Ourania Semelidou is a postdoctoral researcher in neuroscience at the Neurocentre Magendie, in Bordeaux, France. Following a bachelor’s degree in molecular biology and genetics and a master’s degree in molecular medicine, she obtained a doctorate in neuroscience from the University of Crete. Her work has yielded novel and influential insights into the neuronal and molecular underpinnings of perception, learning and memory, and how changes in these features contribute to neurodevelopmental and psychiatric disorders (autism, schizophrenia). In her current project, she focuses on better understanding altered sensory experience in autism, by characterizing perceptual measures of tactile and multisensory information processing and uncovering their neural underpinnings in genetic mouse models of autism. Throughout her research career, she has received several honors and awards, including a postdoctoral fellowship for three years from the Fondation pour la Recherche Médicale (FRM) and in a mobility project funding from the GIS Autisme et TND, the autism and neurodevelopmental disorders scientific interest group that is supported by the French National Strategy for Autism. In 2018, she was selected as one of the young scientists representing the next generation of leading scientists and researchers to participate in the 68th Lindau Nobel Laureate Meeting, dedicated to physiology and medicine.

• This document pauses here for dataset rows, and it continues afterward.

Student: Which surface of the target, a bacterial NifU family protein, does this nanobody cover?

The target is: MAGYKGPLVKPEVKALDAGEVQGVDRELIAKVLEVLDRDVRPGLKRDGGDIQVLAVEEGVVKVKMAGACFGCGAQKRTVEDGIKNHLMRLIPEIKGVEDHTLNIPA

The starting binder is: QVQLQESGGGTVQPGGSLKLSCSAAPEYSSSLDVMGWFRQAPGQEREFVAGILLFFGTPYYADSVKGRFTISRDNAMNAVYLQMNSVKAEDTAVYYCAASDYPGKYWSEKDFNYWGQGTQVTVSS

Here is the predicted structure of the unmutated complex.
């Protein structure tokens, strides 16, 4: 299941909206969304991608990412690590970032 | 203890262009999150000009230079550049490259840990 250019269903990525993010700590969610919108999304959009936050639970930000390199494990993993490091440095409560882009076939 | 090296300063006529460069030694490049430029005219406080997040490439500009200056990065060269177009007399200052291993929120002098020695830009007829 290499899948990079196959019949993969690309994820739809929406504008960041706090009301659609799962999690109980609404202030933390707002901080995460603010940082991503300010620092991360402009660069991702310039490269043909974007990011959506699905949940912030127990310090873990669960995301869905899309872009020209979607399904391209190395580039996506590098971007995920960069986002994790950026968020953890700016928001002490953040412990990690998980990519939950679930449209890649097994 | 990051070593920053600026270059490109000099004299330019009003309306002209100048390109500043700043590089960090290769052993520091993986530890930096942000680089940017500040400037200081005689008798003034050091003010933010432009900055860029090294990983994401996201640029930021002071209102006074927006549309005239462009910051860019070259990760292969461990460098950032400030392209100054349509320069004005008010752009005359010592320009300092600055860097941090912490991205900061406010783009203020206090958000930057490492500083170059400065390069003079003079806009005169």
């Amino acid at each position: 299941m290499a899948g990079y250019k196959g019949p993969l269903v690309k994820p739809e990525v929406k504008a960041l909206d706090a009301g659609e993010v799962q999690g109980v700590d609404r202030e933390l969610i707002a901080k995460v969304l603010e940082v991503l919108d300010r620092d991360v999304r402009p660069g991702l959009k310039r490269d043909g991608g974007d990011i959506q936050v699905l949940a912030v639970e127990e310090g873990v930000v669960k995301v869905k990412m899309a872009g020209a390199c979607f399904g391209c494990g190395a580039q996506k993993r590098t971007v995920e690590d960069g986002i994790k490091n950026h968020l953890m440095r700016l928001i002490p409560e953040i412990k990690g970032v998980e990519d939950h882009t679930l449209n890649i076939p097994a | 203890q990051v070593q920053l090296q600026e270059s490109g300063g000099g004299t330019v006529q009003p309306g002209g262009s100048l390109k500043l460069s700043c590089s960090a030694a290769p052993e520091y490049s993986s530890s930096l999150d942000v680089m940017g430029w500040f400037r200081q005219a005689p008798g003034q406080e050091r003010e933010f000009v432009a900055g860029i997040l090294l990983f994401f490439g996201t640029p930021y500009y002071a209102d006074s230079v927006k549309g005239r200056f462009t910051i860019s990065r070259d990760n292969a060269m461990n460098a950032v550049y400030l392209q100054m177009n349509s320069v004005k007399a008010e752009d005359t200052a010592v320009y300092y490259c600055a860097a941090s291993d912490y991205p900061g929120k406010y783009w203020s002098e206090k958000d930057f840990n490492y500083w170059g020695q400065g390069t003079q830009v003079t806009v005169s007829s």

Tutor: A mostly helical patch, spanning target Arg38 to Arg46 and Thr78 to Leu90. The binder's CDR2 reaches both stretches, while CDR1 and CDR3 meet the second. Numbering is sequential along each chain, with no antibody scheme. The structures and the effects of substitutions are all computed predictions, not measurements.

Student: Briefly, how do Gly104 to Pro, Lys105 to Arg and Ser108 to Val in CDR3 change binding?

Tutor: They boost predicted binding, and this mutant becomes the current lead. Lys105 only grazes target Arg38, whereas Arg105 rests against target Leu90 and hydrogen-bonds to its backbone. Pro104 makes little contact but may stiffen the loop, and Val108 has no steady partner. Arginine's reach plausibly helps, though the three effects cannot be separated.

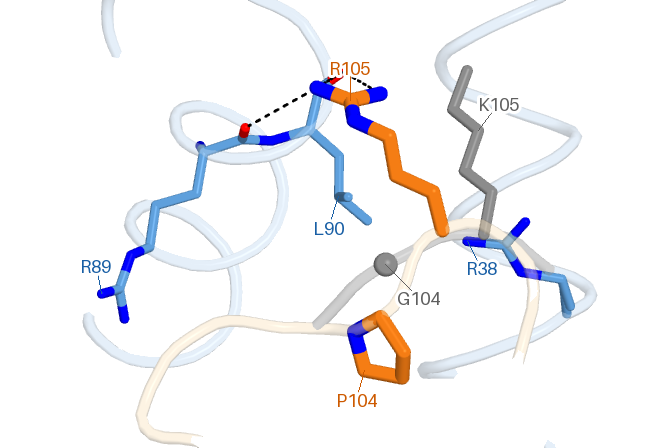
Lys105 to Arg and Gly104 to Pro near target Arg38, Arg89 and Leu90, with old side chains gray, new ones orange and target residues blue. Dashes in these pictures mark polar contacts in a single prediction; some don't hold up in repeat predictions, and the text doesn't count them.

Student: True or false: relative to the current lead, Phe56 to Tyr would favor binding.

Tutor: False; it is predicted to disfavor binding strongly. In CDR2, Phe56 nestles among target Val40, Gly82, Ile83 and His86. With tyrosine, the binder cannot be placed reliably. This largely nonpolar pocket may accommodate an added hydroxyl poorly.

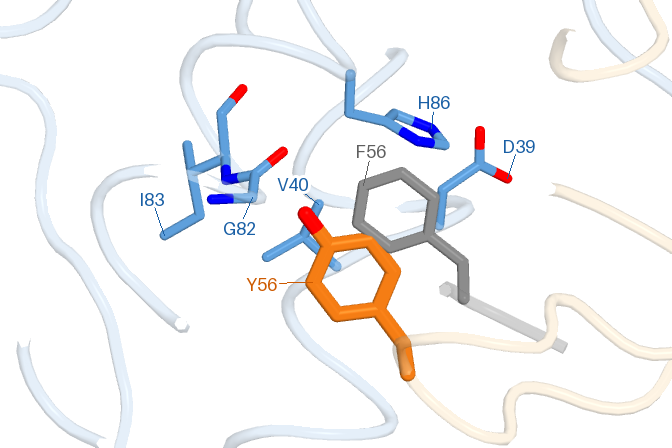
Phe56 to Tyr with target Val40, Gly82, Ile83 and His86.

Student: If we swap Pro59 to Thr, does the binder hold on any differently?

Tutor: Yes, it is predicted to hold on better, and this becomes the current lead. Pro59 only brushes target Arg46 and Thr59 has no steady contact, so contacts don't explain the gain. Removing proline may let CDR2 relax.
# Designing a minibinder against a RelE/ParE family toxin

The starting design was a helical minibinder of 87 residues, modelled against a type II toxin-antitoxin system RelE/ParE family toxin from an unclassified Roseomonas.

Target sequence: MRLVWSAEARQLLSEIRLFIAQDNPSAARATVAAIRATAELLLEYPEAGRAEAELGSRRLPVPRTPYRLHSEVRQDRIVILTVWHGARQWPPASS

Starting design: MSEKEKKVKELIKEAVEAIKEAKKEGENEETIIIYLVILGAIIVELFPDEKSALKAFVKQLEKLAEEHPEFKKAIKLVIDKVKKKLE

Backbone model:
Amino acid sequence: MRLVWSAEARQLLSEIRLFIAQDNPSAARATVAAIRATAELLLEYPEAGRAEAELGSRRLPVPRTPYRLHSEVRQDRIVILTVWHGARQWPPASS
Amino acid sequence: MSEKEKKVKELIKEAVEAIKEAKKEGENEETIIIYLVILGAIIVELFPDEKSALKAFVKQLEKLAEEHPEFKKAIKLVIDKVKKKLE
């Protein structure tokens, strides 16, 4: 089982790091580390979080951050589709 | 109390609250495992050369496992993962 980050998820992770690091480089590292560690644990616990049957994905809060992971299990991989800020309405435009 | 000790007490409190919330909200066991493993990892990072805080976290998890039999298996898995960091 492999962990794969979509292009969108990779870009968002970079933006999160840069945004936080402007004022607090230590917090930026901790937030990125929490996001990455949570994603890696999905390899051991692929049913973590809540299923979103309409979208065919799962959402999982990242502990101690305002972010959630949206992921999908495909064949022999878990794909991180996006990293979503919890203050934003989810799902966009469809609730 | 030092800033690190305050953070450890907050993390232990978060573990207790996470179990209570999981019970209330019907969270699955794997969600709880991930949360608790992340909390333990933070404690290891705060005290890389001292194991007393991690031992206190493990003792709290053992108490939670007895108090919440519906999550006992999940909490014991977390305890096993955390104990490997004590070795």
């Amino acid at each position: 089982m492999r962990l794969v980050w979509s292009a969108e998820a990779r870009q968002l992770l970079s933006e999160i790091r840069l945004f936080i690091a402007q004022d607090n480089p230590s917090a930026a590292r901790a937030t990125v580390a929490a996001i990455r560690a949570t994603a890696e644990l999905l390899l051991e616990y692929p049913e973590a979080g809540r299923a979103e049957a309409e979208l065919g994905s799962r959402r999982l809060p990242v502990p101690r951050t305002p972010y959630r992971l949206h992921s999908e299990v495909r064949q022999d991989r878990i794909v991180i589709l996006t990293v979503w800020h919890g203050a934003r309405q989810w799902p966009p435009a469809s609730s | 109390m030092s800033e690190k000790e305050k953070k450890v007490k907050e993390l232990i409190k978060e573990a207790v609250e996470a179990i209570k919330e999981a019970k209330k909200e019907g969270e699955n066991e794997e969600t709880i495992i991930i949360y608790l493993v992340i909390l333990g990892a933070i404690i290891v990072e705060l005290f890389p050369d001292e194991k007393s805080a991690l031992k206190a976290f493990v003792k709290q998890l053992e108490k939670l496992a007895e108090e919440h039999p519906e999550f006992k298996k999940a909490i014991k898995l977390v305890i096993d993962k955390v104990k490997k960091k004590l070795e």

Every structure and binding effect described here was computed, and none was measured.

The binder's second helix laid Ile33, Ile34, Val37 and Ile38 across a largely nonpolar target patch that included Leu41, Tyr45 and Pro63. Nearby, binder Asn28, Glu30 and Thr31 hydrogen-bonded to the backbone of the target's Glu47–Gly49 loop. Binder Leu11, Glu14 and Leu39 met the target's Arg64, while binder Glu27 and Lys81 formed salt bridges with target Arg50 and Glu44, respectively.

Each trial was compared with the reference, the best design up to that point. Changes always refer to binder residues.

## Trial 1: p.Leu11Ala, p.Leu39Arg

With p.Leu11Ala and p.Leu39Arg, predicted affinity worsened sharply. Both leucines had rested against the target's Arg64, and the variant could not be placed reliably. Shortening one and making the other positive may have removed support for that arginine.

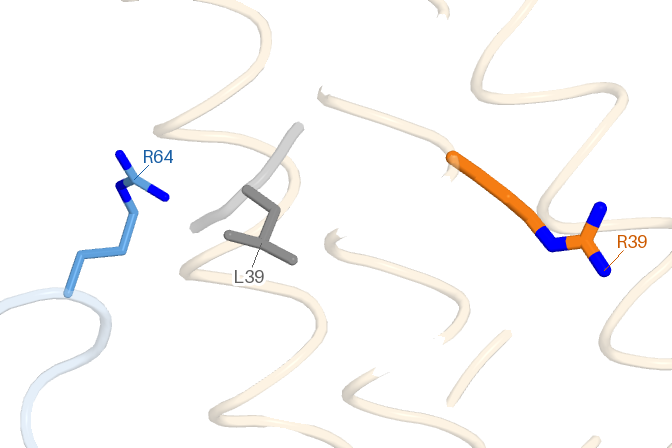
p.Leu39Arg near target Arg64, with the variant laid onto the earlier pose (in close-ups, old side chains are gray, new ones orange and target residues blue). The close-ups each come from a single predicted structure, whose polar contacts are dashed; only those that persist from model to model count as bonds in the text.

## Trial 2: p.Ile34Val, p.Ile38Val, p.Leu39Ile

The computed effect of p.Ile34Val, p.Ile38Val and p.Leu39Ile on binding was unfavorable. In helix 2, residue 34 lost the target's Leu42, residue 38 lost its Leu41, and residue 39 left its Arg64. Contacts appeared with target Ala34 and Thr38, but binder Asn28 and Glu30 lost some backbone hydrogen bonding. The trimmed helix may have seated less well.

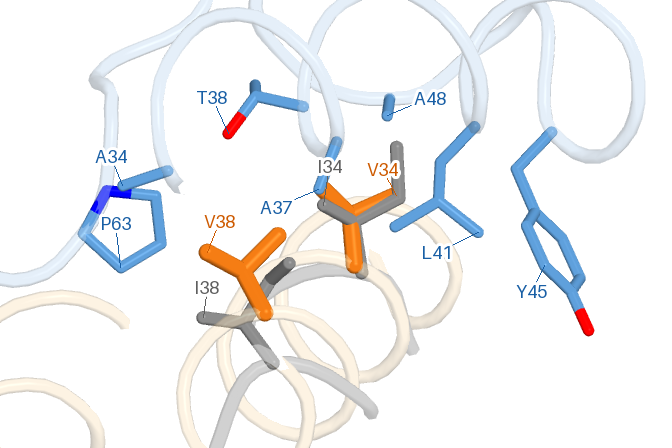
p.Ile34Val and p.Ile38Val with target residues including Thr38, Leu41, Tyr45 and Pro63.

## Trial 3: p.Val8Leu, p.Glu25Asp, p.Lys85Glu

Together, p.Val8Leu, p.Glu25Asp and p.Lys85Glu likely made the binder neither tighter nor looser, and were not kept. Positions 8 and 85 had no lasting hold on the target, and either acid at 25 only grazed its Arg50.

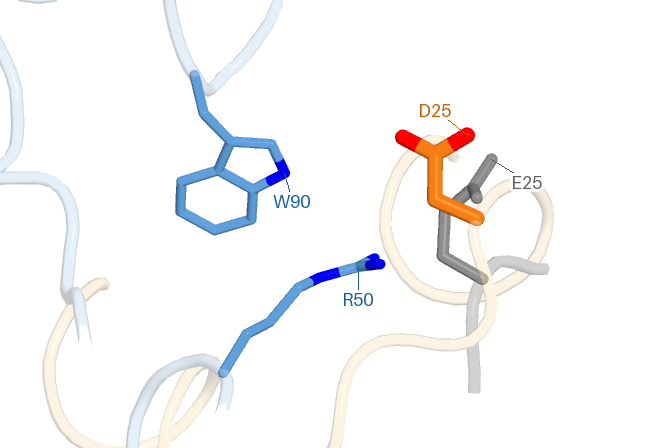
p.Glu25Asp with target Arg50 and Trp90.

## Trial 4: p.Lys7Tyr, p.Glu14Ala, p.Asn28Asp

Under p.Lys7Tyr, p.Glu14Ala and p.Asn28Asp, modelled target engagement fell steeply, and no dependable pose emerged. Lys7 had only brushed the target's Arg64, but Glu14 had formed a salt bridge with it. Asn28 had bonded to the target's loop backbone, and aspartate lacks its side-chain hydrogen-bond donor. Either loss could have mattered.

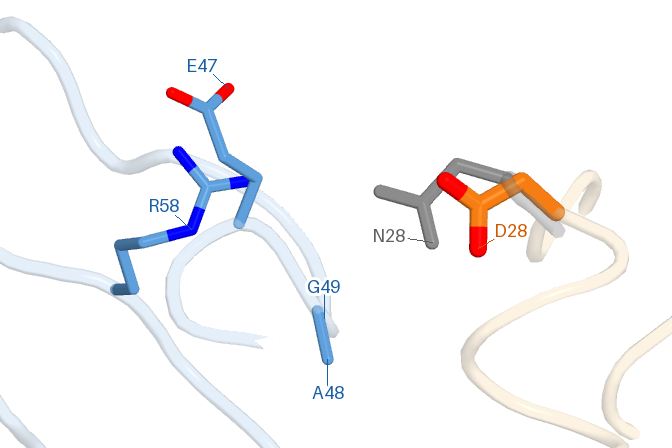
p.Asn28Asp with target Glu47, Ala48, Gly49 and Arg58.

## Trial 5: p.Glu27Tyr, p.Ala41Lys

Principal Investigator: Andreas Frick

Fellow: Apolline Joliot

Undergraduate Fellow Project: Exploration of altered tactile perception in a mouse model of autism using a translatable approach

Altered sensory experience is one of the core features of autism, a neurodevelopmental condition characterized by alterations in social communication and repetitive behaviors. Altered sensitivity and reactivity to sensory stimulation affect 90 percent of autistic individuals, having a strong impact on their day-to-day life and contributing to the development of higher cognitive symptoms and repetitive behaviors. Importantly, these simple sensory alterations can be exploited to identify the neurobiological mechanisms of autism.

In this project, our lab aims to explore the neurobiological mechanisms that underlie altered tactile perception in autism. To this end, we use a sophisticated toolset, combining a novel behavioral task with in vivo two-photon microscopy in a genetic mouse model of autism. To assess tactile sensitivity we developed a perceptual decision-making task, where the animal reports the presence of vibrotactile stimuli of different intensities to receive a water reward. In parallel, we measure neuronal activity at cellular resolution, focusing on the excitatory and inhibitory neurons of the somatosensory cortex. The results of this project we help us understand how tactile responses are changed in autism and identify their neocortical underpinnings, aiming to establish preclinical biomarkers to test treatments for autism.